Suppose $G$ is a solvable group and $|G|=n$, show that $G$ is isomorphic to a subgroup of group of upper triangular complex invertible matrices.

Question

I've proved that all subgroups of upper triangular complex invertible matrices is solvable, but I find it too hard to show the inverse proposition.

Answer 1

This is false. A group $G$ is isomorphic to a subgroup of the group of upper triangular $n \times n$ matrices iff it has a faithful $n$-dimensional representation $V$ which is an iterated extension of $1$-dimensional representations (since the upper triangular matrices stabilize a complete flag, namely $e_1 \subset \text{span}(e_1, e_2) \subset \dots $ and we can take successive quotients). If $G$ is a finite group and we are working over $\mathbb{C}$ then there are no nontrivial extensions so such a representation $V$ must in fact be a direct sum of $1$-dimensional representations, and for such a representation to be faithful $G$ must be abelian.

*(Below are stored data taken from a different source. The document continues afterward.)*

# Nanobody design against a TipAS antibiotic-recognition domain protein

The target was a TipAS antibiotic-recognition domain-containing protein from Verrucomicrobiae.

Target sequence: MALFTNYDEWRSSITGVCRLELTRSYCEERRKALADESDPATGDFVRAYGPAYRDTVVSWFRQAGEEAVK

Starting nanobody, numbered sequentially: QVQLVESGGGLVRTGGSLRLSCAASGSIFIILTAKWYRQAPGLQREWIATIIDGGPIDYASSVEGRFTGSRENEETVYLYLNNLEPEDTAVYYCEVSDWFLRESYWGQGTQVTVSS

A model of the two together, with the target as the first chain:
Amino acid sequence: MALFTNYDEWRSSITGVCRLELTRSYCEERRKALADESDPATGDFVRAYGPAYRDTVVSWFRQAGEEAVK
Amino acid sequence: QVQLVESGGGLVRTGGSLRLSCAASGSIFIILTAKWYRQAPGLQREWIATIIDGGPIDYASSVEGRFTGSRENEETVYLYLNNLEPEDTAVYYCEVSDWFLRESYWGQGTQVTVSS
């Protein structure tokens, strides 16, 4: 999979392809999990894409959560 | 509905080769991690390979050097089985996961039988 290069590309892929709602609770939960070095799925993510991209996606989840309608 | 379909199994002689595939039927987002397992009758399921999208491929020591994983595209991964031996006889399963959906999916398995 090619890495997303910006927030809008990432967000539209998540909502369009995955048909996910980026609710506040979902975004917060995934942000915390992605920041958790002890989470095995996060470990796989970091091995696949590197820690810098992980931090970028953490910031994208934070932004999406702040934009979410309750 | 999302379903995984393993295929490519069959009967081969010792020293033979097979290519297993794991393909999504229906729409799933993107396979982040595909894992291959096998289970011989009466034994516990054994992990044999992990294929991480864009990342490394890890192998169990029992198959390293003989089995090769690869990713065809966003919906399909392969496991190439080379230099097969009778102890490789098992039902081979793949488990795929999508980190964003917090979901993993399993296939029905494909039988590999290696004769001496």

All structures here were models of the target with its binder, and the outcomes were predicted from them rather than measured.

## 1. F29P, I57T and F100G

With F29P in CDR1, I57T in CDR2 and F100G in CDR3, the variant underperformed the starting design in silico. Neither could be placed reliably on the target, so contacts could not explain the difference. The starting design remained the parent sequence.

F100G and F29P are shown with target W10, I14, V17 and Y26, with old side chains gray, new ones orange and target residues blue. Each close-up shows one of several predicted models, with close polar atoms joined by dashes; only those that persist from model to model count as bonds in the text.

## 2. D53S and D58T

So any finite nonabelian solvable group is a counterexample, e.g. the smallest one $G = S_3$.

In a positive direction see the Lie-Kolchin theorem. It's also true that a finite $p$-group is isomorphic to a subgroup of upper triangular matrices over $\mathbb{F}_p$. The argument is easy: let $G$ be such a group and $V$ any faithful finite-dimensional representation of $G$ over $\mathbb{F}_p$ (e.g. the regular representation). Then $V \setminus \{ 0 \}$ has $p^{\dim V} - 1$ elements, which is not divisible by $p$, and so by the $p$-group fixed point theorem $G$ has a nonzero fixed point $v \in V$. Now we can consider the action of $G$ on $V/v$ and iterate this, obtaining a complete flag fixed by $G$.